Woher aus dem englischsprachigen Raum dieses Wort jedoch genau kommt, ist nicht eindeutig und kann deshalb nur vermutet werden. Dazu gibt es einige Theorien.

Eine der Theorien betrachtet die Möglichkeit, dass der Begriff des „Snobs“ ein an den Universitäten Cambridge und Oxford verwendeter Zusatz für den Namen war.
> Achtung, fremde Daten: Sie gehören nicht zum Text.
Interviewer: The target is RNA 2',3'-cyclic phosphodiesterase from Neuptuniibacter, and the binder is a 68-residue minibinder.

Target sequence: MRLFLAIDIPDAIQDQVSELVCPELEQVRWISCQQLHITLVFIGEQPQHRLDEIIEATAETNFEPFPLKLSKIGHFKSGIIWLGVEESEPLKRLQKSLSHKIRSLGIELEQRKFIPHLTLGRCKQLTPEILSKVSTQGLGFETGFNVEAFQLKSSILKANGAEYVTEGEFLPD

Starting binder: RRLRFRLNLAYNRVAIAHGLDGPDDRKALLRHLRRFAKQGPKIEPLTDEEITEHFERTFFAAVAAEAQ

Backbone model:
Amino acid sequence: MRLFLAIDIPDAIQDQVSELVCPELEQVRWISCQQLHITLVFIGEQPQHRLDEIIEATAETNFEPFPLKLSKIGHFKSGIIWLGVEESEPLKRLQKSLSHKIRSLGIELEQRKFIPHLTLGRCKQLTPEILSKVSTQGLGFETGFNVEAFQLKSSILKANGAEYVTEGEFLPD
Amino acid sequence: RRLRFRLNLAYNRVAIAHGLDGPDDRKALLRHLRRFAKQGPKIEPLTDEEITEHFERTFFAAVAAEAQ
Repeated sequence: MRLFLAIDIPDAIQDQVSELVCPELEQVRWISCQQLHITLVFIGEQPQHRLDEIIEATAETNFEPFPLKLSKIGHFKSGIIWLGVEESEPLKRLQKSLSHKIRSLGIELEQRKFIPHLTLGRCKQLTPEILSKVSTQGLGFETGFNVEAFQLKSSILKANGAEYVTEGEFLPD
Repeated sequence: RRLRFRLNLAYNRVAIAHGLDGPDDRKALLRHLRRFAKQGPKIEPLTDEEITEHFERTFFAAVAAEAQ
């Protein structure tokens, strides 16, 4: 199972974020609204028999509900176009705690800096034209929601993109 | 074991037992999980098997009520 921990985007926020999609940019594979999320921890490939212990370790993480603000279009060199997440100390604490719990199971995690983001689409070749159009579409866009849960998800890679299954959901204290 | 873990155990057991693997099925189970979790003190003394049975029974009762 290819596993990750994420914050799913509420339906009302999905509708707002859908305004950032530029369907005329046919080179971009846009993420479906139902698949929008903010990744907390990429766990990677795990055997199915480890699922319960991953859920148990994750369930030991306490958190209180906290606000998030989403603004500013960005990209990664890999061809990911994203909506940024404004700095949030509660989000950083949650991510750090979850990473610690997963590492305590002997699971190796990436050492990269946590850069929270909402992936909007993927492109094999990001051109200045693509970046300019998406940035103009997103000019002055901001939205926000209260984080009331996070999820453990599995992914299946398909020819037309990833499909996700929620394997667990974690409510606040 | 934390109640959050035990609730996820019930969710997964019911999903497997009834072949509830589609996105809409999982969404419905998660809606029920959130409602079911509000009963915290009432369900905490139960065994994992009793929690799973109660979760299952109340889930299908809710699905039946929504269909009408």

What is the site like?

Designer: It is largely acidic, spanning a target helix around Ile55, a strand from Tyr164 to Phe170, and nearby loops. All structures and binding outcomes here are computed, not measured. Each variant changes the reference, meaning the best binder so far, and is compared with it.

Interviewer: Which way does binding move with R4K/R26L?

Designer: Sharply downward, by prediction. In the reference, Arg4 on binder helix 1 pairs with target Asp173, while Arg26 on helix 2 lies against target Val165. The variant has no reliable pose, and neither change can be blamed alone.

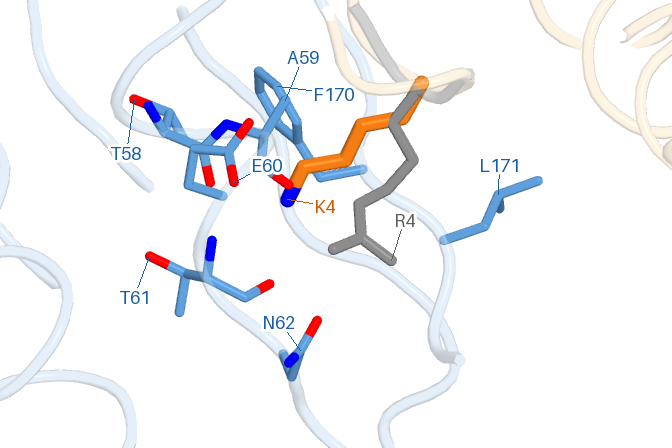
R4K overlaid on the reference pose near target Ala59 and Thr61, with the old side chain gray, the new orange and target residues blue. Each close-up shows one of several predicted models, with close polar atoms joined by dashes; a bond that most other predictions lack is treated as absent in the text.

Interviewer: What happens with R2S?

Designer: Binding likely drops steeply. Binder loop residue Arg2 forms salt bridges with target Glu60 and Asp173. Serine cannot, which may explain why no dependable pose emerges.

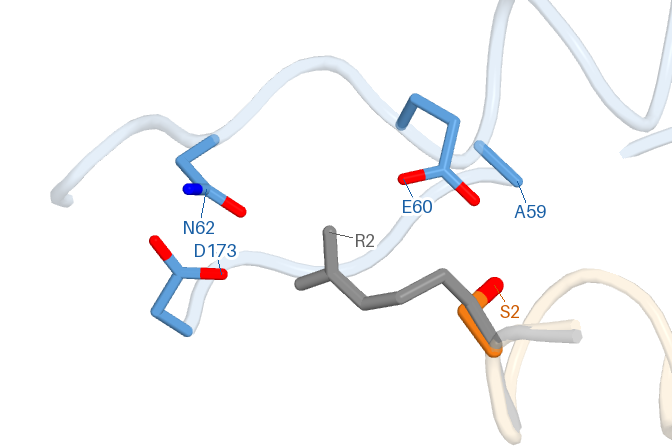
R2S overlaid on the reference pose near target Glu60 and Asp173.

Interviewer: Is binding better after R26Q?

Die Bedeutung von diesem Namenszusatz ist jedoch nicht belegt, doch eine Annahme ist, dass das Wort „Snob“ der Ausdruck für die Abkürzung „s. nob.“ ist und könnte dementsprechend, ausgeschrieben „sine nobilitate“ bedeuten.

In diesen Fall wäre dies aus der lateinischen Sprache in die deutsche Sprache übersetzt „ohne Adelstitel“ und könnte dementsprechend damals für nichtadelige Studenten der Universitäten verwendet worden sein.

Eine andere Theorie besteht darin, dass angenommen wird, dass der Begriff vom schottischen Wort für Schuhmacherlehrling „snab“, abstammt.

Seit der Mitte des 19. Jahrhunderts hat sich das Wort zu dem Begriff „Snob“ entwickelt, wie er zu der heutigen Zeit bekannt ist und beschreibt somit die oben beschriebenen, unangenehmen Zeitgenossen.